>>>>

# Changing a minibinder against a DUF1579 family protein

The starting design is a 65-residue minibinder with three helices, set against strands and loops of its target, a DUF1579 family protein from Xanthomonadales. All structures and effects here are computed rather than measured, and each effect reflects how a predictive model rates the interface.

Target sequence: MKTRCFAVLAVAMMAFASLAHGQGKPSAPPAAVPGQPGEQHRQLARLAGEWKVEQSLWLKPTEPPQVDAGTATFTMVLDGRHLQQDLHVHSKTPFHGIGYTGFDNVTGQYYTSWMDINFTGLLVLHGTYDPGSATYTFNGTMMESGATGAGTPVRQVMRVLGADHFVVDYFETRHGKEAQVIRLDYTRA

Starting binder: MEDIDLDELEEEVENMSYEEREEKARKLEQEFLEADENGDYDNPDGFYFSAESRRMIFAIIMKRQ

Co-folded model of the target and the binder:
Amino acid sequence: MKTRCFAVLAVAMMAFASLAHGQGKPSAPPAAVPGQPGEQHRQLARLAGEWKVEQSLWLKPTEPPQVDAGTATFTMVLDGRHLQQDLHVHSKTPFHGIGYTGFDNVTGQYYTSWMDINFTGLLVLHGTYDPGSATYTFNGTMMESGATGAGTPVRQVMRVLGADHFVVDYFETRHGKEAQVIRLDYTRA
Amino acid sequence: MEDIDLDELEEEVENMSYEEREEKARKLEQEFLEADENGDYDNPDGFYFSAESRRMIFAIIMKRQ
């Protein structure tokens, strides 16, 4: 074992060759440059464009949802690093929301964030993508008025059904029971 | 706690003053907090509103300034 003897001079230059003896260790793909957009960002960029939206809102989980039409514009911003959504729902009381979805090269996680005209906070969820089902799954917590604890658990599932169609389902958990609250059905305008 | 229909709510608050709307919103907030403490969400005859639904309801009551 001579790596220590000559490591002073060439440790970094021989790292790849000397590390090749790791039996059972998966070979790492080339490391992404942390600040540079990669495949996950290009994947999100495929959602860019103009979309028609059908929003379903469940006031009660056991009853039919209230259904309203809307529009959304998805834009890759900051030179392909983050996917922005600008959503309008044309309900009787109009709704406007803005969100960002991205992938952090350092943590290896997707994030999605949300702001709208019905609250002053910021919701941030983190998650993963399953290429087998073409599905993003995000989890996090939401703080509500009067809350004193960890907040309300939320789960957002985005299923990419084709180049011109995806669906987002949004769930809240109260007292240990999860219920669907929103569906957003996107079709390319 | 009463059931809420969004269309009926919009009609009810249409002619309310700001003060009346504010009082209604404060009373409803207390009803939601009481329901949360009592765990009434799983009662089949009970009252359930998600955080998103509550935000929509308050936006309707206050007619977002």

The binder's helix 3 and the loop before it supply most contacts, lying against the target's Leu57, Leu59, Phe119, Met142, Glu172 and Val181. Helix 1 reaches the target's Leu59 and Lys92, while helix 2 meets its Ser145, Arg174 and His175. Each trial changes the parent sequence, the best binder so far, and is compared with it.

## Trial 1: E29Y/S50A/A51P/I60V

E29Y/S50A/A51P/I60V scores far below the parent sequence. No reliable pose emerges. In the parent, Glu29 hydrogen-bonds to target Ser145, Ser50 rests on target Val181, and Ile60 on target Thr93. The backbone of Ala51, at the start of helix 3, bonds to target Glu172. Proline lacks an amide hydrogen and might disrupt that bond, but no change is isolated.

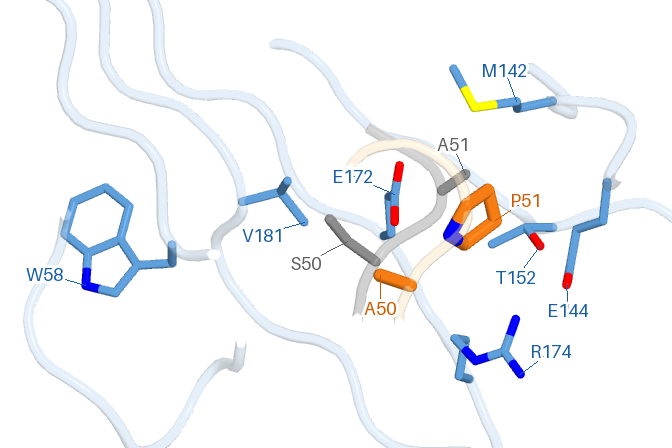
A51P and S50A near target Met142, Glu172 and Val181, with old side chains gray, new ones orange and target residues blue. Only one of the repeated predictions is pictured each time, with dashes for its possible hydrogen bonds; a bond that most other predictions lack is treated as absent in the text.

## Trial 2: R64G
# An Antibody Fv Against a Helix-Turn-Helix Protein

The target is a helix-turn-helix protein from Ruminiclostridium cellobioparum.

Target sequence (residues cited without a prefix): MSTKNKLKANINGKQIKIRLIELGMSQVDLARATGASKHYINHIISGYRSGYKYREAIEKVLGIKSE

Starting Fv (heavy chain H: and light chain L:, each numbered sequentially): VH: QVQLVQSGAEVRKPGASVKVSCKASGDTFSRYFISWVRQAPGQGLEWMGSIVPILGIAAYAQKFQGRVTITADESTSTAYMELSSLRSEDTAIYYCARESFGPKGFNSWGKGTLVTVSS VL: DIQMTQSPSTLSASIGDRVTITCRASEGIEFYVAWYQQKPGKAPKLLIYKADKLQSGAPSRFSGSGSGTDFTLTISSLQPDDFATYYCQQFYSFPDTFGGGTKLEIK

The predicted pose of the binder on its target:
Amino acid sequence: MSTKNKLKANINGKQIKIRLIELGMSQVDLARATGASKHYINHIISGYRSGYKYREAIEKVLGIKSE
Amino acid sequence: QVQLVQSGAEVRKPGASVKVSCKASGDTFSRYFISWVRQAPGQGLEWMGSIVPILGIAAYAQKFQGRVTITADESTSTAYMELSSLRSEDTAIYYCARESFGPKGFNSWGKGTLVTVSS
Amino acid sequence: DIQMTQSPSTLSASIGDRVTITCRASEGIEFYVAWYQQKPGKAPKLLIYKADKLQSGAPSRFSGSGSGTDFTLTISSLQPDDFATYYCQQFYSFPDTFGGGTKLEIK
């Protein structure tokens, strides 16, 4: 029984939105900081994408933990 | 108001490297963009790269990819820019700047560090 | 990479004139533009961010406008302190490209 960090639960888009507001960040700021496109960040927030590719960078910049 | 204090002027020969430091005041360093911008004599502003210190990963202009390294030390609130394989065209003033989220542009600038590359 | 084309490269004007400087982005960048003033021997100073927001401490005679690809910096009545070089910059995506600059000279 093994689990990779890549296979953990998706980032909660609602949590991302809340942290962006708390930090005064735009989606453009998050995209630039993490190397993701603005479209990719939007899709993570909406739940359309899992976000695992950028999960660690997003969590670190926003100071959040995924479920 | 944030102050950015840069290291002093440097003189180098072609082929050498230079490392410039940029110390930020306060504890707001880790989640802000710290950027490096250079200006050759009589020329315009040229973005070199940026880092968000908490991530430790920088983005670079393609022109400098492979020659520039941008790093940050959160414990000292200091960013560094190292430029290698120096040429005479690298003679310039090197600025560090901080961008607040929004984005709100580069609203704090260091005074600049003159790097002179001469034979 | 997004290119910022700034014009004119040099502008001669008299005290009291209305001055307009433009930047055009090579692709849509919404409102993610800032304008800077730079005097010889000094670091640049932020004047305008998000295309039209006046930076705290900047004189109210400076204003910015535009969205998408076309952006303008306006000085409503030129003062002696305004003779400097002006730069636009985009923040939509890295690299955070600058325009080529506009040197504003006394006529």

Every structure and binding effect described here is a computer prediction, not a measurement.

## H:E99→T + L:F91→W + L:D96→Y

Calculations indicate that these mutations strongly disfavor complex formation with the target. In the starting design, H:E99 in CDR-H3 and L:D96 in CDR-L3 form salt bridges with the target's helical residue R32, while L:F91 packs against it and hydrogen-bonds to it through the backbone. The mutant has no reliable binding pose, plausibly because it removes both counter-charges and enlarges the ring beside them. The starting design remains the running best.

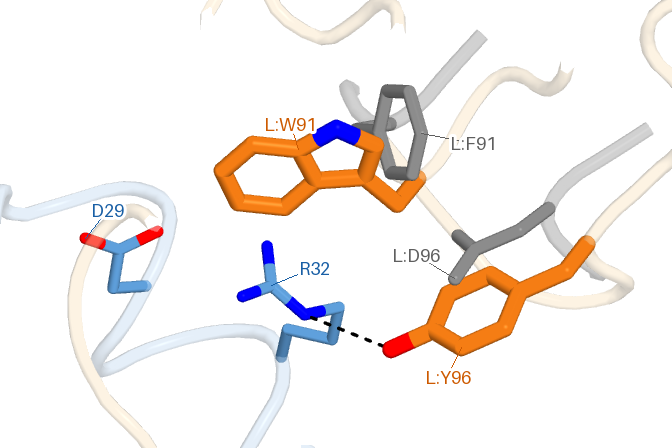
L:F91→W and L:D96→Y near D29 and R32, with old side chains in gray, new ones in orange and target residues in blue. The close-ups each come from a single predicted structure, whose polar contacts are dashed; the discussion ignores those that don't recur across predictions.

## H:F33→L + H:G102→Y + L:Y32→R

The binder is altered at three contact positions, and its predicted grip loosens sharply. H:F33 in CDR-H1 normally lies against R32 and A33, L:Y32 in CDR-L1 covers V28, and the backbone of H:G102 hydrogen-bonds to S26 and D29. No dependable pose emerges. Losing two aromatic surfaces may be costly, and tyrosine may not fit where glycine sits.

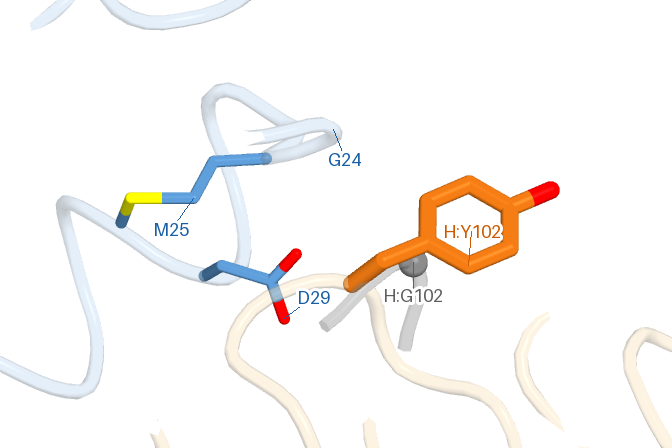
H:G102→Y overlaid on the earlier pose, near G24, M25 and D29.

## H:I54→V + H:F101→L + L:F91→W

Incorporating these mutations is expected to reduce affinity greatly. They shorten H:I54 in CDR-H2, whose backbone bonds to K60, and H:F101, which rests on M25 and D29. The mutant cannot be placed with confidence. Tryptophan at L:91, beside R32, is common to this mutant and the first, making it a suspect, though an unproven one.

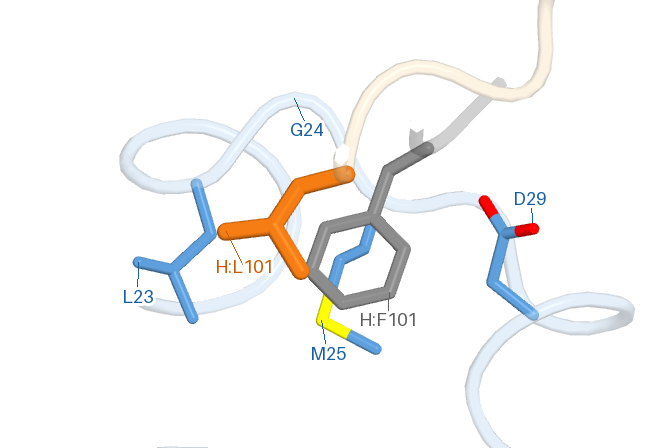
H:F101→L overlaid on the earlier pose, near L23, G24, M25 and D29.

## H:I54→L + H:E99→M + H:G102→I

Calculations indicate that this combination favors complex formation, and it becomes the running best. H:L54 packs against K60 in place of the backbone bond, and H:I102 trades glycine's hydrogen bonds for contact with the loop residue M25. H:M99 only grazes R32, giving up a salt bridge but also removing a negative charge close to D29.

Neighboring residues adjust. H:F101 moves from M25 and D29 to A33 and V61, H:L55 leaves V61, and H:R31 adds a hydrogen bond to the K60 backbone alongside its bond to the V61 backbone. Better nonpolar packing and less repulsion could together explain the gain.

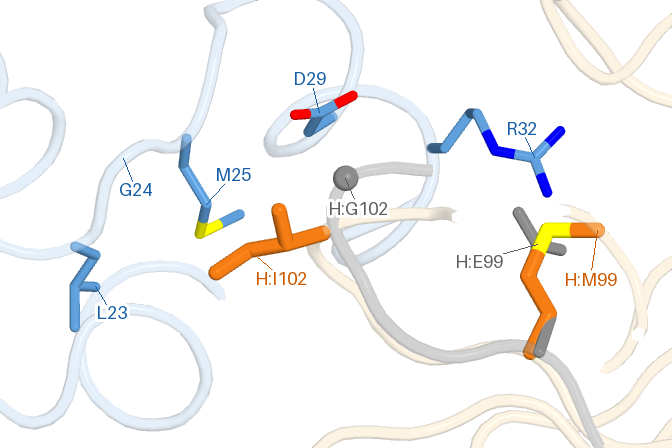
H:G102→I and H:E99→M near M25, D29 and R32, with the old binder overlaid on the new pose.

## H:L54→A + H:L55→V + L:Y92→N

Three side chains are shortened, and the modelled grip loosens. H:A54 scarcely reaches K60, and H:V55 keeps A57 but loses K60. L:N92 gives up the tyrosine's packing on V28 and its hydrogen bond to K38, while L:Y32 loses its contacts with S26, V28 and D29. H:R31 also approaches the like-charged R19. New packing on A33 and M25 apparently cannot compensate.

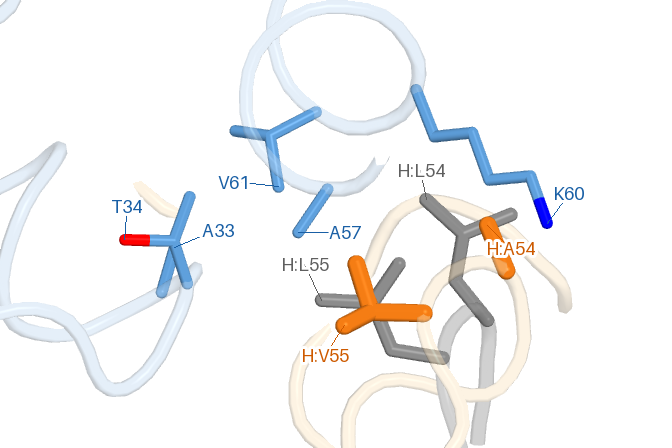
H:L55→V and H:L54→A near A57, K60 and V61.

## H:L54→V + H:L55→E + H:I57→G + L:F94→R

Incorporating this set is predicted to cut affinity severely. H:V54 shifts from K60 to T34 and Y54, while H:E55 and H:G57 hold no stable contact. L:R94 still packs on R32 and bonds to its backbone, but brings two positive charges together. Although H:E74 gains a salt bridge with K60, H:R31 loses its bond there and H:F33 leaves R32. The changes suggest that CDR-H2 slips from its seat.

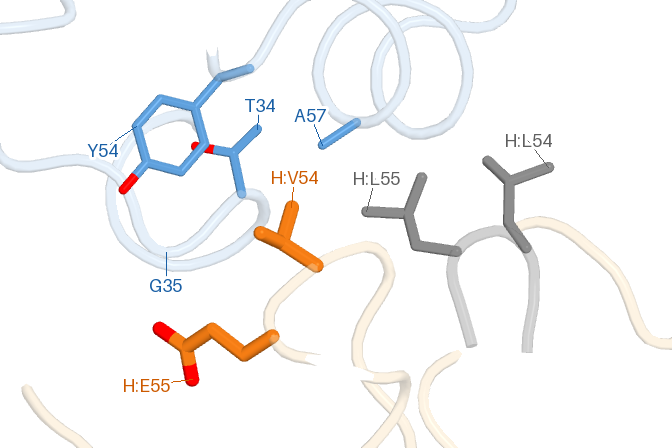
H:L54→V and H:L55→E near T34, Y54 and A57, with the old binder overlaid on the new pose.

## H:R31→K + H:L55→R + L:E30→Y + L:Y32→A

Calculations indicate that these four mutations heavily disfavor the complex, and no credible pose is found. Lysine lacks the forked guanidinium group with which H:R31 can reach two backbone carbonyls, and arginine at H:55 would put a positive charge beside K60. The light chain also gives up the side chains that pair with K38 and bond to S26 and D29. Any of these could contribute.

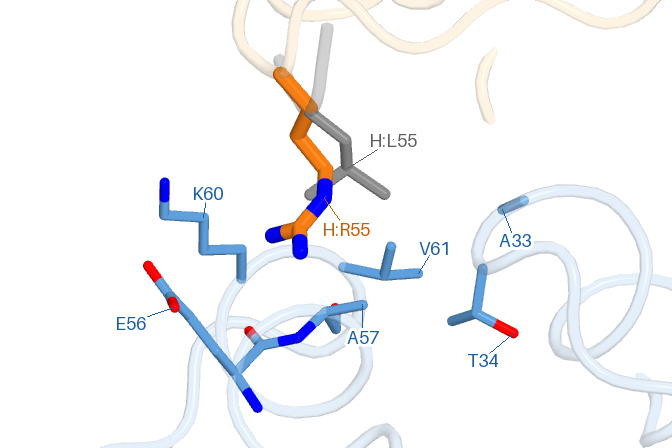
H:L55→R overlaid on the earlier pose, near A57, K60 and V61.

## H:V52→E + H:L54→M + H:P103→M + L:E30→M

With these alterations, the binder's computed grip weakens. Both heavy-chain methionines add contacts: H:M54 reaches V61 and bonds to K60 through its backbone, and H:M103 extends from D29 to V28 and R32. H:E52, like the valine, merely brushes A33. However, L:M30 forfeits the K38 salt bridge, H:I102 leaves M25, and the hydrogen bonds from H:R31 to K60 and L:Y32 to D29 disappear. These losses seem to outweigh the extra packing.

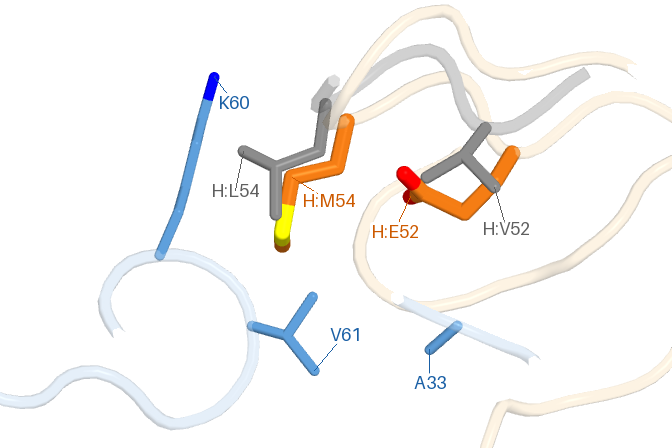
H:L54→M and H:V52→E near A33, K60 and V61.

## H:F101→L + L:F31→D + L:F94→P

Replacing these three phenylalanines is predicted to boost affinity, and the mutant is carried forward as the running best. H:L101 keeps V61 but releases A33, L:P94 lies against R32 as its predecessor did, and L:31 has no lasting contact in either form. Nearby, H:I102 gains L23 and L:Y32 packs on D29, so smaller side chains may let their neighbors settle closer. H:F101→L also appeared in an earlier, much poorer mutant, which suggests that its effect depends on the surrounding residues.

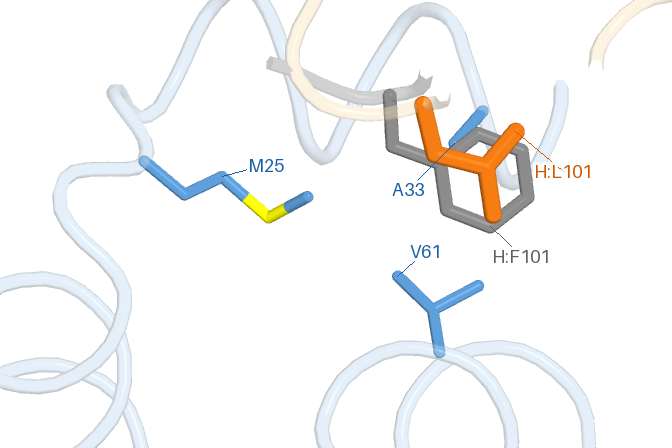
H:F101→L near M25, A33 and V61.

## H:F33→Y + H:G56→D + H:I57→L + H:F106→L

<<<<

### YOUR TASK
In the records above, copy exactly everything from the line that has "## H:I54→V + H:F101→L + L:F91→W" down to the line that has "## H:R31→K + H:L55→R + L:E30→Y + L:Y32→A", both ends included, and leave out the pictures.

### OUTPUT
## H:I54→V + H:F101→L + L:F91→W

Incorporating these mutations is expected to reduce affinity greatly. They shorten H:I54 in CDR-H2, whose backbone bonds to K60, and H:F101, which rests on M25 and D29. The mutant cannot be placed with confidence. Tryptophan at L:91, beside R32, is common to this mutant and the first, making it a suspect, though an unproven one.

H:F101→L overlaid on the earlier pose, near L23, G24, M25 and D29.

## H:I54→L + H:E99→M + H:G102→I

Calculations indicate that this combination favors complex formation, and it becomes the running best. H:L54 packs against K60 in place of the backbone bond, and H:I102 trades glycine's hydrogen bonds for contact with the loop residue M25. H:M99 only grazes R32, giving up a salt bridge but also removing a negative charge close to D29.

Neighboring residues adjust. H:F101 moves from M25 and D29 to A33 and V61, H:L55 leaves V61, and H:R31 adds a hydrogen bond to the K60 backbone alongside its bond to the V61 backbone. Better nonpolar packing and less repulsion could together explain the gain.

H:G102→I and H:E99→M near M25, D29 and R32, with the old binder overlaid on the new pose.

## H:L54→A + H:L55→V + L:Y92→N

Three side chains are shortened, and the modelled grip loosens. H:A54 scarcely reaches K60, and H:V55 keeps A57 but loses K60. L:N92 gives up the tyrosine's packing on V28 and its hydrogen bond to K38, while L:Y32 loses its contacts with S26, V28 and D29. H:R31 also approaches the like-charged R19. New packing on A33 and M25 apparently cannot compensate.

H:L55→V and H:L54→A near A57, K60 and V61.

## H:L54→V + H:L55→E + H:I57→G + L:F94→R

Incorporating this set is predicted to cut affinity severely. H:V54 shifts from K60 to T34 and Y54, while H:E55 and H:G57 hold no stable contact. L:R94 still packs on R32 and bonds to its backbone, but brings two positive charges together. Although H:E74 gains a salt bridge with K60, H:R31 loses its bond there and H:F33 leaves R32. The changes suggest that CDR-H2 slips from its seat.

H:L54→V and H:L55→E near T34, Y54 and A57, with the old binder overlaid on the new pose.

## H:R31→K + H:L55→R + L:E30→Y + L:Y32→A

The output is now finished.